First we would like acknowledge T. Hansen and O. Pedersen from the Novo Nordisk Foundation Center for Basic Metabolic Research, Section of Metabolic Genetics, Faculty of Health and Medical Sciences, University of Copenhagen, Denmark and C. K. Christensen from the Department of Internal Medicine and Endocrinology, Lillebaelt Hospital Hospital, Vejle, Denmark for the design and establishment of Vejle Diabetes Biobank, which we benefited from in this study. In addition, we would like to thank people from our laboratory at Lillebaelt Hospital, Vejle, Denmark; biomedical laboratory technician M. S. Alameddine for great support, pharmacist M. Bergmann and biomedical laboratory technicians S. Egsgaard and P. N. Rank Gottlieb for assistance during the quantitation of vitamin K1 in the biobank samples. Finally, we would like to thank biostatistician S. Möller from OPEN—Open Patient data Explorative Network, Odense, Denmark for statistical support.
Contributors All contributors meet the criteria for authorship and are listed in the manuscript. IBA, CLB, AG, MB and JSM conceived and designed the study. Vitamin K1 analysis was carried out by IBA, HN and AS. Data management was done by MS and IBA. Statistical analysis, interpretation and first draft of the manuscript were prepared by IBA. IBA, CLB, MB, AG, IB and JSM revised the manuscript for intellectual content and all authors approved the manuscript for submission. JSM is the guarantor of the study.
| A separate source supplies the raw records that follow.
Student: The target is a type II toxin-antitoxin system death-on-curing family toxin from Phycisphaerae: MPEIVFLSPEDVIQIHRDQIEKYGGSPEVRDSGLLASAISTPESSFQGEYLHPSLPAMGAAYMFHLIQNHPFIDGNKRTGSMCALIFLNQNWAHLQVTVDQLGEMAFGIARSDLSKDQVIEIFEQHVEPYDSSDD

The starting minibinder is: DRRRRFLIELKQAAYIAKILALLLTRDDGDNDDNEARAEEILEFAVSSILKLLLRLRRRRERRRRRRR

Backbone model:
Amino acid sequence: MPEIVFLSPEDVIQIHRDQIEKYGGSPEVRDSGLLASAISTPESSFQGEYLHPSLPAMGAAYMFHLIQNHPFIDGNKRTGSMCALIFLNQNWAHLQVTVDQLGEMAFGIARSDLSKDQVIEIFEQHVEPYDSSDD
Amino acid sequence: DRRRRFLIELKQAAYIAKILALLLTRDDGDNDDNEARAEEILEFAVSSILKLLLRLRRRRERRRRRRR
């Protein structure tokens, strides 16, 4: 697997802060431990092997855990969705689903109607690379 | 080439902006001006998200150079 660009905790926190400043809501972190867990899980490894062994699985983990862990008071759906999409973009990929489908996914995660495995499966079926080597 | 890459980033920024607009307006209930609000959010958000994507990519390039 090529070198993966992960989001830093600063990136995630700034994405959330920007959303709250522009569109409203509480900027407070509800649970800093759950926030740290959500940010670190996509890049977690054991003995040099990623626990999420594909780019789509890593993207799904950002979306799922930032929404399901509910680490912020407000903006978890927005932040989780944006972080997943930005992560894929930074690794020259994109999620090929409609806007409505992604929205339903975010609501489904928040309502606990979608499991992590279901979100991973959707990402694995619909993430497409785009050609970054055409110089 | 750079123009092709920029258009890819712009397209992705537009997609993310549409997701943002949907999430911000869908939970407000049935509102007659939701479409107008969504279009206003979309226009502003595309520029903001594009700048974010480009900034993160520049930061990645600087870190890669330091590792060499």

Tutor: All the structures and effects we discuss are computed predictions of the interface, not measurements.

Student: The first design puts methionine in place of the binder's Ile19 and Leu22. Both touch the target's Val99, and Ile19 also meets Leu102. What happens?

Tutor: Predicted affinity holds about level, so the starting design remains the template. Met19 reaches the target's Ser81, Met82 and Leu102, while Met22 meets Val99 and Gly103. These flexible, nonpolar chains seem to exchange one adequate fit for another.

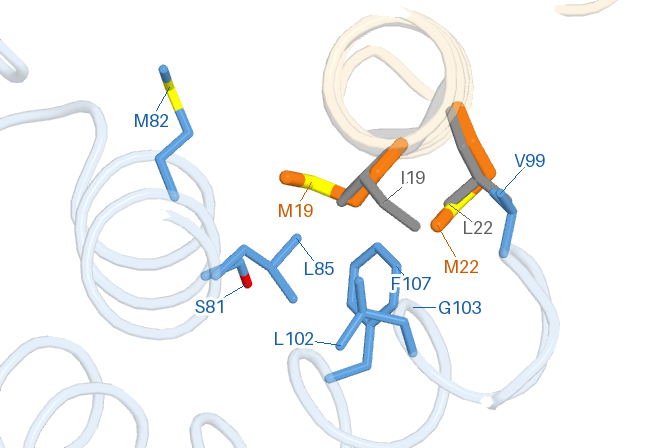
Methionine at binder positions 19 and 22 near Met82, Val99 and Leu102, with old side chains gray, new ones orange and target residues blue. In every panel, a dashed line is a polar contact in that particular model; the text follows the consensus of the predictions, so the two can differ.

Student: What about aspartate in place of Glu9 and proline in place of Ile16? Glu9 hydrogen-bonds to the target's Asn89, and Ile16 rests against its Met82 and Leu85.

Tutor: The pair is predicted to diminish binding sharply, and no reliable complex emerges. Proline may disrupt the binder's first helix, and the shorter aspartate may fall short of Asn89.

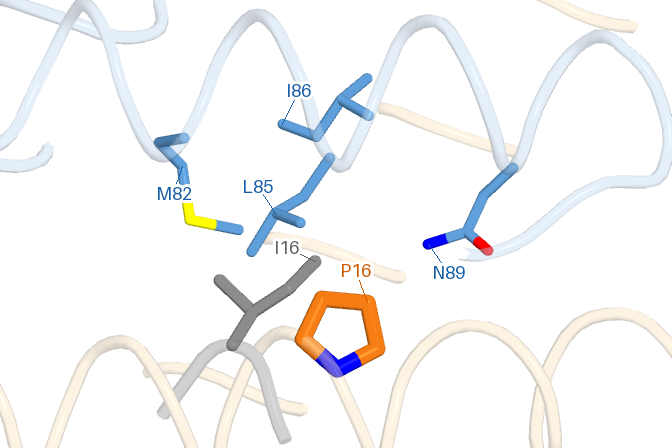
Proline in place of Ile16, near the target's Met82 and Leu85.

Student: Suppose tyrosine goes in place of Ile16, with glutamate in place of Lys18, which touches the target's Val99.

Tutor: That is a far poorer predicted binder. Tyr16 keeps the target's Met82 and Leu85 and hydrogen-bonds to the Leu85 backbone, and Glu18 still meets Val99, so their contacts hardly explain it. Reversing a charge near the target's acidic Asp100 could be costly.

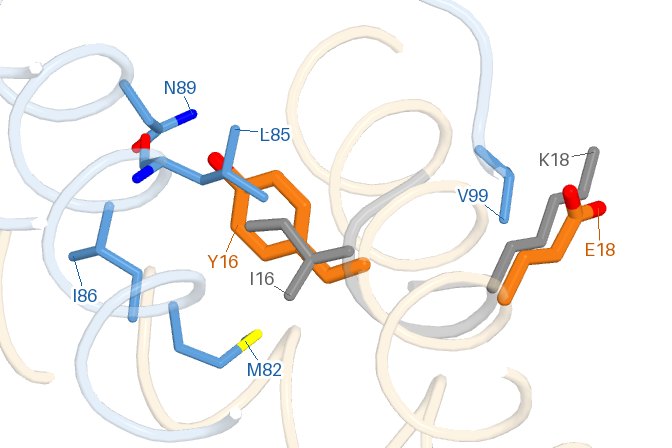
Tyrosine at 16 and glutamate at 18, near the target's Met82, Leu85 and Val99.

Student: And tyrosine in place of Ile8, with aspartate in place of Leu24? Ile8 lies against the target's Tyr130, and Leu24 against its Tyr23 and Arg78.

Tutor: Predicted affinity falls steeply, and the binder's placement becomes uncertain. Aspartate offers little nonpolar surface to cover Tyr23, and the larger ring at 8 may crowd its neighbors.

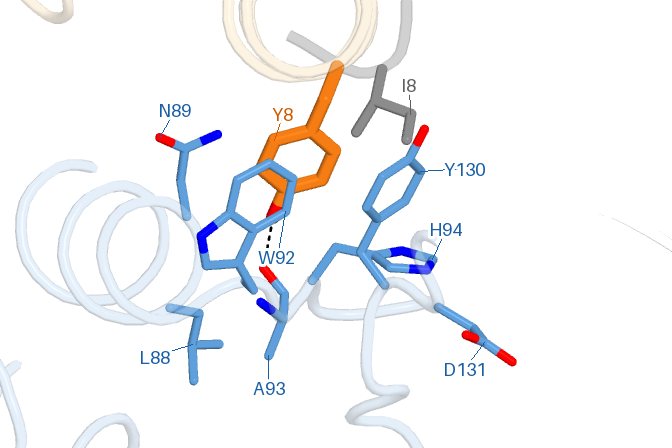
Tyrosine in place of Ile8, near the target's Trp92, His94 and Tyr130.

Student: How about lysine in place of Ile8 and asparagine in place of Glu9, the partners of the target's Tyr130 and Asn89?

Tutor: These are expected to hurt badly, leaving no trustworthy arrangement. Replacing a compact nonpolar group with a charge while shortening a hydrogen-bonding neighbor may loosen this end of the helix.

Funding This work was supported by Department of Regional Health Research, The Faculty of Health Science, The University of Southern Denmark (SDU), Denmark and Region of Southern Denmark who each granted a 1-year PhD scholarship. The last year of PhD salary was funded by KEJ Fond, Copenhagen, Denmark.
Disclaimer The research did not receive any specific grant from funding agencies in the commercial or not-for-profit sectors.
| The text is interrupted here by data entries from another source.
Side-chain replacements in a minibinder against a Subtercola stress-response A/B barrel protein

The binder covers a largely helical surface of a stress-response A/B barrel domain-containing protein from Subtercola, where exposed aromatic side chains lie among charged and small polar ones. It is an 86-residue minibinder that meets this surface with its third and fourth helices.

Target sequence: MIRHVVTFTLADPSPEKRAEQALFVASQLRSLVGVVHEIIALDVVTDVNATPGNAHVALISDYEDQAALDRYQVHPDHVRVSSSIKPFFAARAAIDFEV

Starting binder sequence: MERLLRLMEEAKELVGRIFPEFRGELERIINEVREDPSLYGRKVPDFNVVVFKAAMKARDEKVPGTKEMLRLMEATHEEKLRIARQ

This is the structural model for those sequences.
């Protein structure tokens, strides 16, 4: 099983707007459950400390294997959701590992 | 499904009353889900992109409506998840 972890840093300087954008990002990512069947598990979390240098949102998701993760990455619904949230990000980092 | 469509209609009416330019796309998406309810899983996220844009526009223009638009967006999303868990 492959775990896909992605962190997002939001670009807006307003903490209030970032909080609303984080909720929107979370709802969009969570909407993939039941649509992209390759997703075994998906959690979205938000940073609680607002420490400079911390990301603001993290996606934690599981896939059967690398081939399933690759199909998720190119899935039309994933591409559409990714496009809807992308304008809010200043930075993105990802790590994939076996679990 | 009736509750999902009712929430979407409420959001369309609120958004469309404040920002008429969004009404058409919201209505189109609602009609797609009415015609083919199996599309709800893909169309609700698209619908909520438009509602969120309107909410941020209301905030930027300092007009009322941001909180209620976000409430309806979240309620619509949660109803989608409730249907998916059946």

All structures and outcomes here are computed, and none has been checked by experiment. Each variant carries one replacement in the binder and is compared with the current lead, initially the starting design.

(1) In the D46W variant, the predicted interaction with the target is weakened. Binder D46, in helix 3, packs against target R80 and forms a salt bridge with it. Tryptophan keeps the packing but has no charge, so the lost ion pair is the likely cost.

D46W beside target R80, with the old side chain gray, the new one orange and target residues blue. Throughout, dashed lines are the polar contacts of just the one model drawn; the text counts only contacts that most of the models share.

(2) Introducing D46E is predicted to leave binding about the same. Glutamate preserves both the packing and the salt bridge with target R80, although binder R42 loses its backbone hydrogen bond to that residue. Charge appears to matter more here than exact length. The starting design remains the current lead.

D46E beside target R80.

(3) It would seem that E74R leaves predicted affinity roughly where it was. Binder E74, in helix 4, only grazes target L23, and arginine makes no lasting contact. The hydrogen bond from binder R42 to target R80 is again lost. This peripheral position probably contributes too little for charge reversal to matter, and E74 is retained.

Competing interests None declared.
Patient consent for publication Not required.
Ethics approval The study was approved by the Danish Data Protection Agency (J. no. 2006-53-1385, J. no. 16/13707, J. no 16/28063) and ethical approved by The National Committee on Health Research Ethics and The Regional Committees on Health Research Ethics for Southern Denmark in Denmark (J. no. 2008-58-0035; additional protocol for this project: project-ID S-20080097, authorization no. 44010). All blood samples and data were handled anonymously.
Provenance and peer review Not commissioned; externally peer reviewed.
Data availability statement Data are available on reasonable request.